Segundo a abordagem mística, por outro lado, apesar das miswot poderem fazer todas as coisas acima, esse é um aspecto relativamente menor de sua função. Sua função primária é manipular vários aspectos das forças metafísicas.
Anteriormente, discutimos inúmeros exemplos dessa diferença. A Mezuzah, segundo os Rishonim racionalistas, serve como uma lembrança de nossas obrigações; ao passo que de acordo com os AHaronim místicos, ela provê proteção metafísica.
Netilat yadayim [a lavagem das mãos], segundo os Rishonim racionalistas, limpa os nossos corpos e nos coloca num estado de espírito revigorado, ao passo que de acordo com os AHaronim místicos, ela exorciza espíritos danosos.
ShiluaH haqen [, isto é, soltar a mãe ave quando for tomar seus ovos,] é essencialmente ter compaixão, enquanto segundo os AHaronim místicos, é essencialmente manipular a corte celestial.
Estudar Torah, segundo os Rishonim racionalistas, é essencialmente entender Judaísmo, aprimorar nossos caráteres, e melhorar a sociedade; ao passo que segundo os AHaronim místicos, é essencialmente criar energia espiritual.
Gostaria de introduzir outro exemplo: oração. Esse é um tema complexo, mas sem entrar em muito detalhe, podemos dizer o seguinte: De acordo com os Rishonim racionalistas, a oração tem unicamente a ver com nosso relacionamento com o Eterno. De acordo com a abordagem mística, por outro lado, a oração tem primeiramente a ver com manipular várias energias metafísicas, com um efeito correspondente no mundo material.

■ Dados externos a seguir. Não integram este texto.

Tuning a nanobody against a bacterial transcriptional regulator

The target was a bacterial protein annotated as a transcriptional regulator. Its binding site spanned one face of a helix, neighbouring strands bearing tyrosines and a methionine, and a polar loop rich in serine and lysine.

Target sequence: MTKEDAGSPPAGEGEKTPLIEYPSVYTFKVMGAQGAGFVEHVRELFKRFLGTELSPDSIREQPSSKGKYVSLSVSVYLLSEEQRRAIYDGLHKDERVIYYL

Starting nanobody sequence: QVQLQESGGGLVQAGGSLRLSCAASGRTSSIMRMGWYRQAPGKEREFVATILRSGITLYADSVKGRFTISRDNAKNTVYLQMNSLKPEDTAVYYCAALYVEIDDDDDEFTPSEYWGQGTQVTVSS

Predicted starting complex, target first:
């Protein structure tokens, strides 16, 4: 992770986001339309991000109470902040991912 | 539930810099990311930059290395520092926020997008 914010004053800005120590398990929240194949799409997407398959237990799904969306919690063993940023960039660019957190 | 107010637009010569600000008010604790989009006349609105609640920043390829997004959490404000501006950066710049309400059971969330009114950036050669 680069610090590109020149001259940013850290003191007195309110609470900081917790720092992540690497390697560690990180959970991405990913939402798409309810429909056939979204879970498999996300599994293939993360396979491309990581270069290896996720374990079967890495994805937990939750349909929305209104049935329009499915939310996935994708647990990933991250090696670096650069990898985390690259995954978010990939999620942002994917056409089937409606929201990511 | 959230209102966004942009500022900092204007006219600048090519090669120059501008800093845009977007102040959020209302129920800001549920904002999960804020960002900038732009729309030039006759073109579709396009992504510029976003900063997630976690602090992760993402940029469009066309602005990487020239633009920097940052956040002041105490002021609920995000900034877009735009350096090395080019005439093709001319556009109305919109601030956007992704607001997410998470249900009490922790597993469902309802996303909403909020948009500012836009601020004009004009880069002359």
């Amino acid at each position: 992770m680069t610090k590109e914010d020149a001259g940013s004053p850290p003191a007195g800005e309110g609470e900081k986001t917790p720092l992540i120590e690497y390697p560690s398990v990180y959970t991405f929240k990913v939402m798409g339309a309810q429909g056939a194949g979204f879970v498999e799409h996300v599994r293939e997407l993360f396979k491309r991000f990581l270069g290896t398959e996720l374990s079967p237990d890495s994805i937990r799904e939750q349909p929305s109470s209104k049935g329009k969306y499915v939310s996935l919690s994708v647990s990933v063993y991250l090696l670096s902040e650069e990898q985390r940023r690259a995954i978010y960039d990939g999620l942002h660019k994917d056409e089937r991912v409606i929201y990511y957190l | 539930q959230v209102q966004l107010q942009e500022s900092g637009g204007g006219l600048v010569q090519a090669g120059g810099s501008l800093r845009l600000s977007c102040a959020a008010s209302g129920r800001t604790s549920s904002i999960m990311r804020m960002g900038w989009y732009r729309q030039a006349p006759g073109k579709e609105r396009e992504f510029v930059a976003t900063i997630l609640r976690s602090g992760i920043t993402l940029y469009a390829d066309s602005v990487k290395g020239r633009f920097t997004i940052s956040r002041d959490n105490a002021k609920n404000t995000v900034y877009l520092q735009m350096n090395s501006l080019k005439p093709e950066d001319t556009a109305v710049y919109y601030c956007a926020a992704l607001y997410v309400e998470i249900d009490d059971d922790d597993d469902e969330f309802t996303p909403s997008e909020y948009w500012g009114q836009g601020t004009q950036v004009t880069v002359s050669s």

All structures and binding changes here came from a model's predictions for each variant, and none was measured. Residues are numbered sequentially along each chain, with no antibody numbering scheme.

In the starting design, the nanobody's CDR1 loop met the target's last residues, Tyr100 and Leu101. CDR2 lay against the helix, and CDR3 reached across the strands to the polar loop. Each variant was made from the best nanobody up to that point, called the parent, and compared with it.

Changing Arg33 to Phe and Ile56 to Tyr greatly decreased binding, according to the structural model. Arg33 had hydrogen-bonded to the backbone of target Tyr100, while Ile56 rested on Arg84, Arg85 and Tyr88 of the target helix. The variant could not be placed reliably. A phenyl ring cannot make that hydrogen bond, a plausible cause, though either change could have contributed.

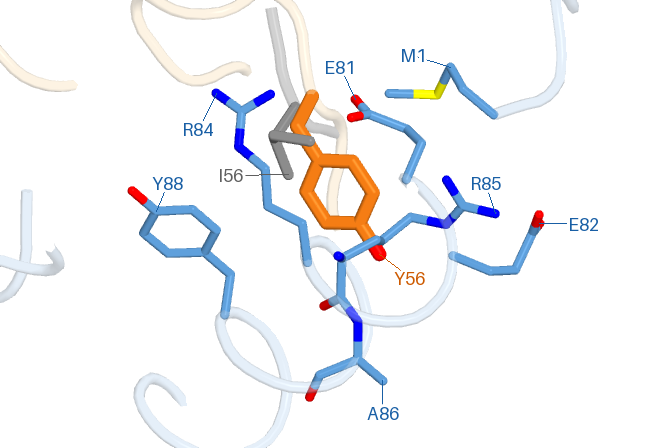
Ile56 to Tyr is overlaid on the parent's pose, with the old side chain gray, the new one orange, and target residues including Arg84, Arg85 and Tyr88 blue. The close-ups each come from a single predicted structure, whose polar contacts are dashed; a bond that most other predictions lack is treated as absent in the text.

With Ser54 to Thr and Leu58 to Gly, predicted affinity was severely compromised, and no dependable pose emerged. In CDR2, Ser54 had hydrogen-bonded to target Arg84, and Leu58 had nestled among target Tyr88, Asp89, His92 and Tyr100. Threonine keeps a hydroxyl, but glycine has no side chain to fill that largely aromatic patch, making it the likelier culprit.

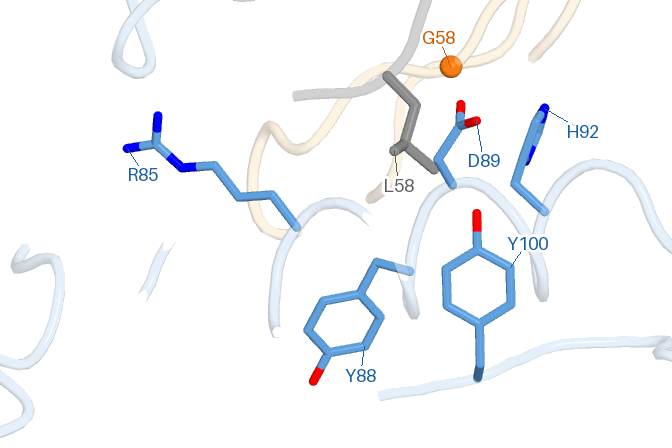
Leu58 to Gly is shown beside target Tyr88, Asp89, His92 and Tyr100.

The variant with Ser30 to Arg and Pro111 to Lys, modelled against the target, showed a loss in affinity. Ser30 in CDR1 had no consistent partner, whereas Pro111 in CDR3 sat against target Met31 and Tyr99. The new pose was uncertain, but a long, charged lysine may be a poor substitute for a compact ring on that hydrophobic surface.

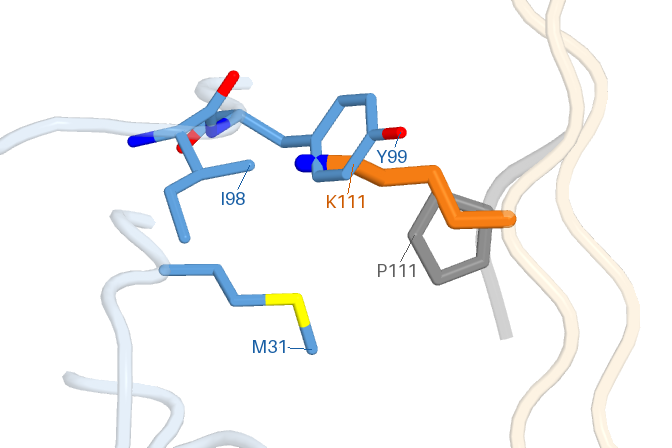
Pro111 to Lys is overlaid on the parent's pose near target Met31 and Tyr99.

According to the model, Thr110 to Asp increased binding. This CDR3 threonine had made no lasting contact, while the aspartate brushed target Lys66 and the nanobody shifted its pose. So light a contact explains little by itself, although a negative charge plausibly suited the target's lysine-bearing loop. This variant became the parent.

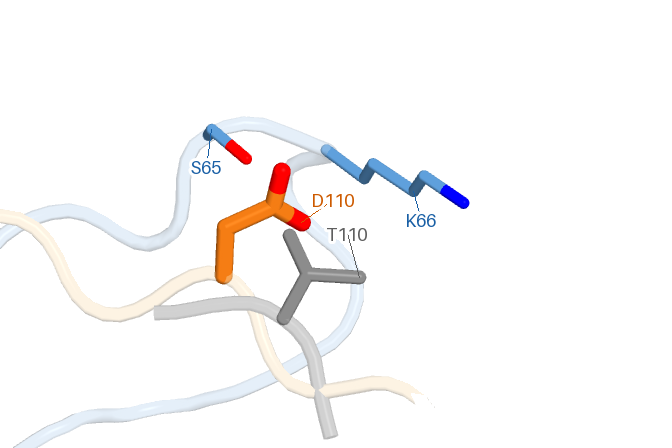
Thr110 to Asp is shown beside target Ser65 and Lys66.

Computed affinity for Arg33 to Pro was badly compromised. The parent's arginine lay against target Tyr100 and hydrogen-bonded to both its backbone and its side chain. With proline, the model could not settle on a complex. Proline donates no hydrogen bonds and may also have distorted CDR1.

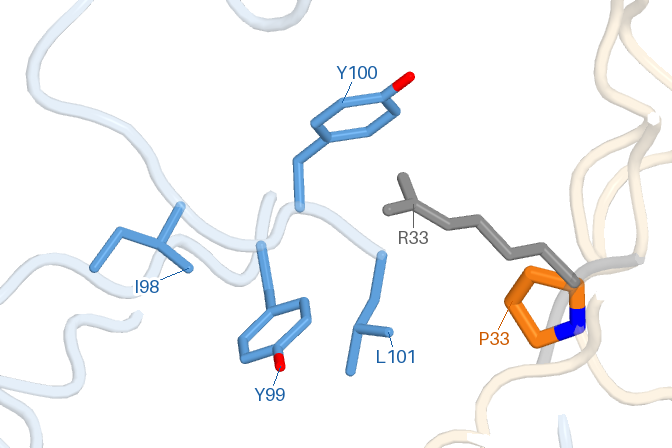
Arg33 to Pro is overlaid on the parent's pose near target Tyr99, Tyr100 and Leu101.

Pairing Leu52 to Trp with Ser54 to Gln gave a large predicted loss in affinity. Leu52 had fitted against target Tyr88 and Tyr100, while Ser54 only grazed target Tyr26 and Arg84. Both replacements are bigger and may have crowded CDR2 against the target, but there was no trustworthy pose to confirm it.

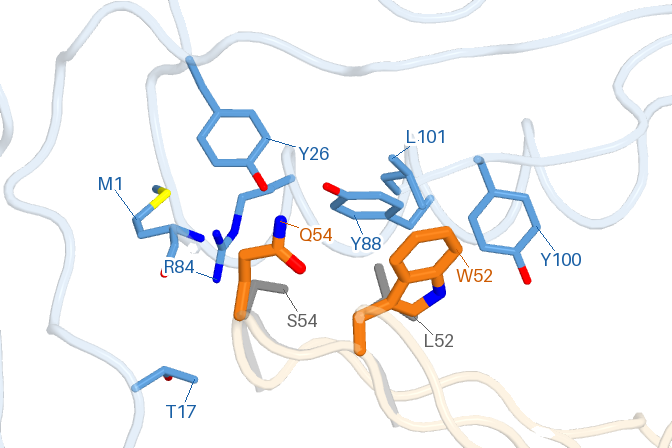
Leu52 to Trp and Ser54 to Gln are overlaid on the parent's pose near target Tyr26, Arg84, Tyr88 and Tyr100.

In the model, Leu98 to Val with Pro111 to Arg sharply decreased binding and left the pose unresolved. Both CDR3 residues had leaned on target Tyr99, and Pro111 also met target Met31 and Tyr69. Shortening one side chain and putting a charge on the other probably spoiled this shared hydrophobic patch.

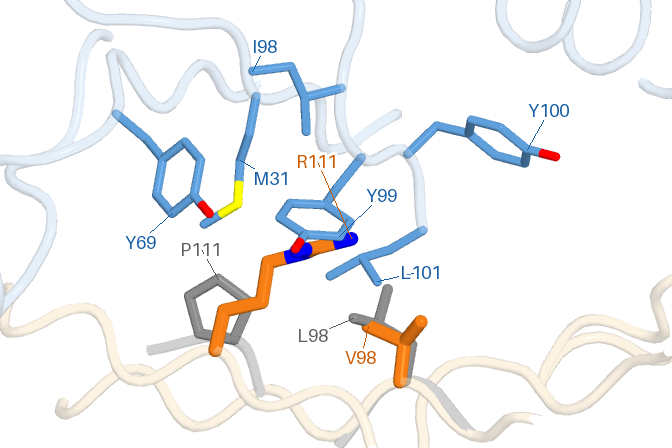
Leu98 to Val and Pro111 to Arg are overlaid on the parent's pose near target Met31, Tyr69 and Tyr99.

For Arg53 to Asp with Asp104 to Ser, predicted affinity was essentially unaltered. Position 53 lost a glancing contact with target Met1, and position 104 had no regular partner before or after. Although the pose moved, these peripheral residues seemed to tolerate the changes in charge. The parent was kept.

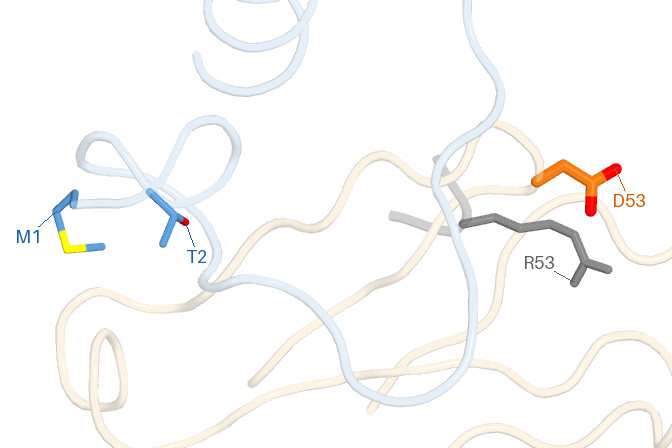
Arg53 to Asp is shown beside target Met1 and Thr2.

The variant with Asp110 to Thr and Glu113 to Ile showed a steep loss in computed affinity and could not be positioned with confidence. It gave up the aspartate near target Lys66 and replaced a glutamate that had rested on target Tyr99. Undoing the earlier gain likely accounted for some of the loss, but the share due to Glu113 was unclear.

E os Tehilim [Salmos]? Esse é um caso interessante, que acredito que também expressa a diferença entre as duas escolas de pensamento. De acordo com a abordagem racionalista, Tehilim [Salmos] tais como os comumente recitados depois da tefilah [oração] em tempos de crise – por exemplo, Shir lama’alot essa ‘enai [Cântico das Ascenções – Elevo os meus olhos – Sl. 121] – são efetivamente uma forma de oração, e funciona da mesma forma.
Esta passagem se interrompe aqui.